The Romance of Unhealthy Love in the Twenties
A short essay by BERTY
Though I'm only half qualified on love in the twenties, the looming arms of twenty-six are slowly manifesting as a mirror replaying my affectionate delusions. Whilst my skull has acted as a safe haven for many versions of love (both destroying and deeply precious), I’ve found myself sadistically reminiscing about the warped realities of the decade so far.
Entering the decade in the comfort of codependency had a luscious sense security. Outgrowing one another again and again always stumbled for the rare momentary syncs, reassuring you that what you’ve accepted is a safe choice. You loathe the laziness that suffocates your personality. You become a childless-parent to compensate for your upbringing, whilst another becomes a child compensating for their own. It’s a resentful fight where both parties have laid down their arms in the hopes the other will fall of their own accord. Leaving you with the privilege of walking away a victim, or at the very least, not to blame.
You can always leave, but you never really break free until you reach the peak of standing on someone else’s two feet. Constantly turning to make sure they’re still in reach, until the fog swallows them up behind the shadow of another. You look back and there’s nothing but a valley of murky greyness making you question how it ever felt inviting in the first place.
The love that followed was a version that felt whole. A makeshift home that I would often describe as a circle. Really, it was beautiful fiction in a teased existence. One that would take an axe to brittle foundations and of course, leave too. Eventually, the open, rejected wound healed on its own and grew into a grateful scar. Raising a glass to what couldn’t be returned, you learn to celebrate the love never destined for two.

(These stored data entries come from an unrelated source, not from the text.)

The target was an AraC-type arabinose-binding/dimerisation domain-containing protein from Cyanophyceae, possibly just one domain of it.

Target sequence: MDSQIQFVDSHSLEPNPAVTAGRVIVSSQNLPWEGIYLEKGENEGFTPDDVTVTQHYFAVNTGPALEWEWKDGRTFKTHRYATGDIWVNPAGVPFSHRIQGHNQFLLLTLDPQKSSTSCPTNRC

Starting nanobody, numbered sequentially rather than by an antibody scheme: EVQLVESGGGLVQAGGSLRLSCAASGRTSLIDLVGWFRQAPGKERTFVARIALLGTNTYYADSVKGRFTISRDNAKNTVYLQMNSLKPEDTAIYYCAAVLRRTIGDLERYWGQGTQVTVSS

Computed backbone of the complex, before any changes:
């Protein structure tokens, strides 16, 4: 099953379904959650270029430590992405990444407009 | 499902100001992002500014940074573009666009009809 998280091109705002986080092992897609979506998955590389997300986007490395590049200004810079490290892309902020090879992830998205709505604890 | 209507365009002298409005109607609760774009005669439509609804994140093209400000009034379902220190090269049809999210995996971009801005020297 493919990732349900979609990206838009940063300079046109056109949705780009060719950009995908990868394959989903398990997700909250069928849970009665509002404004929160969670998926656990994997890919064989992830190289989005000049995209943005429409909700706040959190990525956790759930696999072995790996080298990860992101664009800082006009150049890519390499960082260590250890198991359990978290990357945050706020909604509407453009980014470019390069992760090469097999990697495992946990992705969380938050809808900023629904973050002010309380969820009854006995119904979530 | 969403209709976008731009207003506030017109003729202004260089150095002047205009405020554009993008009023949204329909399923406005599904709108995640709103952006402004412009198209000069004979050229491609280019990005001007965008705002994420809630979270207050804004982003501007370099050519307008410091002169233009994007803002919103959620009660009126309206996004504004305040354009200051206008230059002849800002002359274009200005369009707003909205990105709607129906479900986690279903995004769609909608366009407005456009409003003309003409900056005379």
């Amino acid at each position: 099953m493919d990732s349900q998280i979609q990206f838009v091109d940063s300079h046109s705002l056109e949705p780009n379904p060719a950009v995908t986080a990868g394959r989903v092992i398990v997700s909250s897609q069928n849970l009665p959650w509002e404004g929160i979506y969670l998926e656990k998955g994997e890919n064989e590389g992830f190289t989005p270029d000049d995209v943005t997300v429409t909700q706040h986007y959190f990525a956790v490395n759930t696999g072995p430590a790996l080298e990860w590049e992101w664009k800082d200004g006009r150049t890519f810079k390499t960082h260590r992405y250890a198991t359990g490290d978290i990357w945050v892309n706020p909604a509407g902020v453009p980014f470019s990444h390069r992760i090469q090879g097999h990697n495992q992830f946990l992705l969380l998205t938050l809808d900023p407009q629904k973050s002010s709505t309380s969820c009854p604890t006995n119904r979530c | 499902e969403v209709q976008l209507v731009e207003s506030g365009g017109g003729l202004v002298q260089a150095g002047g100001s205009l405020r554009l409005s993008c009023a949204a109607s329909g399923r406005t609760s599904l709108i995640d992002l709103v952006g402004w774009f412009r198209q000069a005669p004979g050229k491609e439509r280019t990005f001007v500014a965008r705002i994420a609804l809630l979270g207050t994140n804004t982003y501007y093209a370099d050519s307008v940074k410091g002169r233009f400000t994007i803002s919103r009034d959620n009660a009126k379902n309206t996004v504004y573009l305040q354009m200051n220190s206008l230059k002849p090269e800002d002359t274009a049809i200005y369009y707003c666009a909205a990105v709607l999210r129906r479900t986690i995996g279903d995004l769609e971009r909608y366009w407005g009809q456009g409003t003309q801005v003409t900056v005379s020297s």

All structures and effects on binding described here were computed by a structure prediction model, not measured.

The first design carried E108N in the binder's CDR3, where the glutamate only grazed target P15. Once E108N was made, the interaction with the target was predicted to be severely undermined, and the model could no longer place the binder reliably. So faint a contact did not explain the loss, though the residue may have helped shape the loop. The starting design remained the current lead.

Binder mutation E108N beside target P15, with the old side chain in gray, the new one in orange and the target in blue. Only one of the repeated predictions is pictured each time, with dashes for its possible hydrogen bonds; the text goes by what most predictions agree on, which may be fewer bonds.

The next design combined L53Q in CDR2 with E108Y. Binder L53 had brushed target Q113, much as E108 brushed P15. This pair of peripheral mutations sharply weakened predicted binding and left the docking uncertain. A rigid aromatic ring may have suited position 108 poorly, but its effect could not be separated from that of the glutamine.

The presence I couldn’t possibly keep faded into a past life, and I could feel real life beginning. With a clearer mirror I saw the essence of what I’ve lost rehomed in modulation, diary entries and what was mine too. I’ve rebuilt a foundation and I’ll get it right, because I’m not a child after all! Such a bold statement to make then, even now my hands hesitate over the words with doubt.
Eventually, the fatigue accumulated through the years will catch you, softly. I would sit and listen to the next excuse. I was complacent whilst gently removing myself from any ounce of feeling. I tried for a while, but gave up on fighting the ocean in a hopeless man when I realised the underbelly of my mother was hiding in him all along.
Though in reality, I’m not sure he ever did hide himself. He never claimed he thought he was the second coming of the messiah until the end, but I think the belief was always there. You watch a boy, a failed star, fight the moon and you learn again that it’s not love, if it’s what you know. ‘You can’t help someone if they don’t want to help themselves’, becomes more and more apparent as you grow older. Maybe the need to protect myself has morphed into a sharp blade of selfishness, but I can’t say the act of watching someone half-heartedly self-sabotage interests me anymore. I love myself too. More, even.
Having lived more of the decade that ‘you must figure everything out in’ than I have left, I don’t have the energy to scar my chest with another ‘romantic’ brand if affection rears its needy head. I want to protect the goodness. To savour every spark of carefully choosing my next step, to stop breaking my own heart. I want to let love exist as it chooses to be.
So sometimes, let your chest remember the cosiness of autumn for someone a little more vividly than the average person. Accept you have no choice other than to float in the luck that it would never blossom, because it’s already bloomed in its fullest form. May God bless the unspoken, in-betweens that seep in through an arm around the shoulder after a joke, a candid photo, and making sure you’re comfy before you fall asleep on the couch.
I think my romance, for now, is better placed in the magic of £2.00 supermarket carnations. Late night phone calls with friends, cigarettes, cinemas, candles, foaming sea waves, stuffy museums, sculpting and singing. With Venus as my ruler, it’s in my blood to fall in love each day, to live and breathe romance. I don’t want to peel the stubborn, rosy lenses from my eyes, but I’m too tired to learn that I should have known better again. Admittedly, too selfish to give anything more than this.
What a shame it is, to think there’s something in our nature that must change so that we can experience it for real. Though I suppose, the strange reality is that we already have - just in a form we chose not to cradle under the umbrella of ‘love’. I know there’s more than this in the end, but for now, I just want to rest. Maybe fall in love all over again with my friends instead.